At first, in an attempt to escape, he tried to market himself as a Middle Easterner. But they had already filled the quota. He then tried to market himself as a special kind of Middle Easterner, a Lebanese, but that quota had been filled too. Next, he tried as a Shia Muslim, but to no avail. Then, the combination of a Lebanese Shia Muslim, specifically from the Bekaa region, but surprisingly, that quota had been filled as well. He contemplated selling himself as part of the Lebanese Druze community, but he knew he wouldn’t be able to answer the vetting questions.
After not receiving so much as a glance from the guards standing at the top of the walls, he swam through the sea of people who suffocated the evacuation center from all sides, desperate to get in. It was like a bazaar, each shouting the quality upon which they had hoped to be taken: elderly who fought in specific wars and had valuable knowledge, women who had borne children, individuals with specialized skills, kids with certain disabilities; it was an open market.
He burst out of the crowd and saw those who had already lost all hope; they were crying in the distance, staring at the giant waves of bodies surrounding the evacuation center. It stood like a beast, surrounded by high walls, barbed wire, and armed men with weapons the people didn’t even know existed. He sat on the sidewalk as convoys came in, splitting the crowd to make way inside the gates. The chain of armored cars and trucks was endless, filled with plants and cages containing dogs, cats, deer, hyenas, and various birds.
It was then that he had a revelation. He rushed back home, leaving his car behind to save time in traffic. He only had three hours before it was too late.
He ran and kept running, even when he felt his body starting to collapse. It took him 45 minutes to get to his apartment. He opened the door and went directly into the living room. The stuffed wild boar he had hunted back in his motherland stared at him expectantly. Every time he looked at his trophy, he remembered the cold, early mornings when he hid between the bushes, silent and focused, as an apex predator should be.

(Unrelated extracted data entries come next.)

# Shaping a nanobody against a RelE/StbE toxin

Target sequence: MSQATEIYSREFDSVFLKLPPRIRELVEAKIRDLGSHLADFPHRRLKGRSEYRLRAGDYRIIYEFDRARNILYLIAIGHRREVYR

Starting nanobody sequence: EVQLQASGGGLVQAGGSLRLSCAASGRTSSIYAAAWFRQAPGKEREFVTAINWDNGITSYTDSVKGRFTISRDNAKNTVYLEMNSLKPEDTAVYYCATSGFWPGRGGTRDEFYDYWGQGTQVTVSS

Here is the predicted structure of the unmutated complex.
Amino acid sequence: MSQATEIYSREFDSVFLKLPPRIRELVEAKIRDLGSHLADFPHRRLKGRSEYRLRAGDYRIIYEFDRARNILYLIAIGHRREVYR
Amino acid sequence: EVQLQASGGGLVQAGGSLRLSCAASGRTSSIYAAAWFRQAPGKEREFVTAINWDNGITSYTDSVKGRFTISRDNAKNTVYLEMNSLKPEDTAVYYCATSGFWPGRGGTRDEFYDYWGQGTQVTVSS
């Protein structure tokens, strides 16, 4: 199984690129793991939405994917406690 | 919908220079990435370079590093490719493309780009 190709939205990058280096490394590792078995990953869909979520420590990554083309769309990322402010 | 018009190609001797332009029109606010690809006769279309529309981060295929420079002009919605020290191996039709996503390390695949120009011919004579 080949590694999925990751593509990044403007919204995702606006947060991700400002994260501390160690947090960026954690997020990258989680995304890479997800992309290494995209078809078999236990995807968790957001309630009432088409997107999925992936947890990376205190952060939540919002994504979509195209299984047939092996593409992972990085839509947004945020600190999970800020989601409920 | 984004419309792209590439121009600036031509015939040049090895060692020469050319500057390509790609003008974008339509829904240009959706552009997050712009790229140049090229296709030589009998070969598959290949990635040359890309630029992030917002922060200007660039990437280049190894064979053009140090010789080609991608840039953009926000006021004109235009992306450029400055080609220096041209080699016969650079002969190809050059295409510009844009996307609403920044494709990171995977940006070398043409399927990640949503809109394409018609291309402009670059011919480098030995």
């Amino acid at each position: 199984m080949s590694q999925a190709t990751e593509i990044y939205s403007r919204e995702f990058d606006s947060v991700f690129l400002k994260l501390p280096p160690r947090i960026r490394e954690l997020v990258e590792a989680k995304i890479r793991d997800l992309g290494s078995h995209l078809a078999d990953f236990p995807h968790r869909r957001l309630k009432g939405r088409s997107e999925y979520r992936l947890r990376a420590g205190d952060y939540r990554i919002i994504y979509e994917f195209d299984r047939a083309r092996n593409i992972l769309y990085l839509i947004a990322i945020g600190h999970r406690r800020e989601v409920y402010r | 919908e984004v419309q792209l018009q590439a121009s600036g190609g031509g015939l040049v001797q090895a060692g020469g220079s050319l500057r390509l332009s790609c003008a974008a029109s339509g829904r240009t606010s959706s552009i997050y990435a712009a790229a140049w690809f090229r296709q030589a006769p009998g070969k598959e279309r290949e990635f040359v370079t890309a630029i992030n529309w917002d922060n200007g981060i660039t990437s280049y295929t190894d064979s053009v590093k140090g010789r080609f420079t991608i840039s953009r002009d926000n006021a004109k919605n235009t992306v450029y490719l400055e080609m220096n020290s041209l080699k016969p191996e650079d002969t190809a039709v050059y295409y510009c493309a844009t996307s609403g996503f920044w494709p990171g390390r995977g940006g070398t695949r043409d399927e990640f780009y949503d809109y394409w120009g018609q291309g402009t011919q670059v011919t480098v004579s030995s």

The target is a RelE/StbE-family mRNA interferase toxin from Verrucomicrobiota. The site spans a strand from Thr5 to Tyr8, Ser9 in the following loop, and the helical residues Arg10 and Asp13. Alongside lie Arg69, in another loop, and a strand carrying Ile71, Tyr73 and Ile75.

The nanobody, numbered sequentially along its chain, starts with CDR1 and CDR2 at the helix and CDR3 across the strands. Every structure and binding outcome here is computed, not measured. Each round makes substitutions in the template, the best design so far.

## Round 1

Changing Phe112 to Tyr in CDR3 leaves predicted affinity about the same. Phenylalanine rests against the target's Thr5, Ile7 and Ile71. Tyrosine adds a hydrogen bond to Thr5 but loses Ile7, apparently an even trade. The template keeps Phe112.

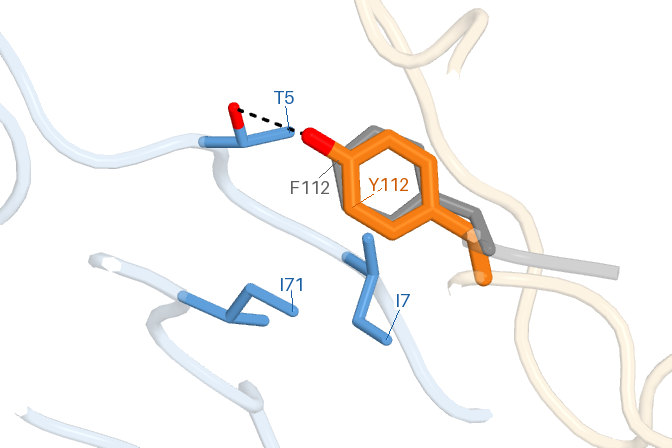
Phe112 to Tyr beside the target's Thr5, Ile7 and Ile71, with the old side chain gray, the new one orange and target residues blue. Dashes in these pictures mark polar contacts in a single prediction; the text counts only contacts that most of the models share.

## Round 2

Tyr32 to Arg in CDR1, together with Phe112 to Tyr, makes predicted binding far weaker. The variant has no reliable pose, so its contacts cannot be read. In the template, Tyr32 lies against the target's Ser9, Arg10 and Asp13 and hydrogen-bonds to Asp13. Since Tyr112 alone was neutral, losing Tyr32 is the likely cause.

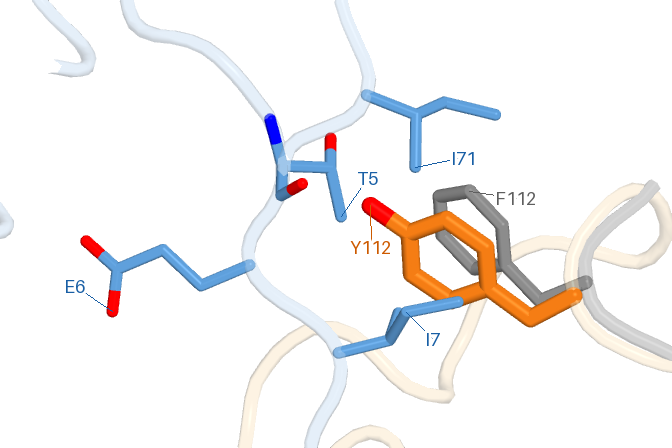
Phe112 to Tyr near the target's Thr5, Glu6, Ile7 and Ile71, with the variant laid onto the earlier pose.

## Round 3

The boar walked with a herd of twenty; it was a majestic horde. They inched ever closer to where he lay in wait and spread out in different directions, rooting and scavenging. Their grunts pierced the silent darkness, making him swallow his breath along with his saliva.
He slowly lifted his rifle. They were about 50 meters away; he couldn’t remember the last time he had allowed air into his lungs.
The choice was random – just a clueless boar digging the ground with its nose in a spot that was convenient for his shot. He felt the trigger’s resistance. One breath out, and in the middle of it, a bang that lit up the entire forest. Birds, boars, and critters all fled from a sphere with him at its center. He even felt the plants and trees swaying away from him, held down only by their roots. The prey fell. A brown boar. Mundane if it weren’t for the bullet inside it.
It sat in the living room for five years as a full-body mount, spectating his comings and goings. If it weren’t for the taxidermy, he thought that boar would have been smiling at how the tables had turned. Not for long.
He went to the kitchen and grabbed the biggest knife he could find. Shaking, he approached the stiffened boar, sliced it open at the stomach and emptied it of all the stuffing, throwing it around the living room haphazardly, like a reverse Frankenstein. The shell was ready.
He started from the top of his chest, slicing himself open all the way down to his stomach. At times, he had to hack for a bit, but the knife was just sharp enough to do the job. He was a blooming flower, skin and muscle peeling off the bones as he kneeled in front of the empty carcass. He felt excessive. If he wanted to fit inside, he had to be less. He discarded the esophagus, stomach, intestines, liver and pancreas. He only needed one lung, he thought, and threw the other one away as well. Anything internal that was doubled was thrown away; it was surplus. They were placed in a mushy pile where the boar used to be displayed. He was able to fold himself into half his size. When inside the womb of the beast, he used a needle and thread and shut himself inside by sewing it back together.
It was a bit uncomfortable at first, but he got used to walking on all fours quickly. He practiced his grunts and snorts all the way to the evacuation center.
As the unusual, lonely boar walked toward the gate, people made way for it, splitting themselves in the middle. They looked in amazement at how calm it was, how holy, how serenely it walked, about to be whisked away from the consequences of minds it didn’t fathom.
It stood patiently in front of the gate. Silence engulfed the entire premises as everyone froze, awaiting what would happen next. It let out a snort that cut through the stillness like Israfil’s trumpet. People murmured, and as they did, the gates opened, and a cautious man stood to the side, ushering it in with his hand.
The gates closed behind it and never reopened. In the distance, the sirens sounded, blending with the wailing of forgotten faces. The sky rumbled with the roar of great engines.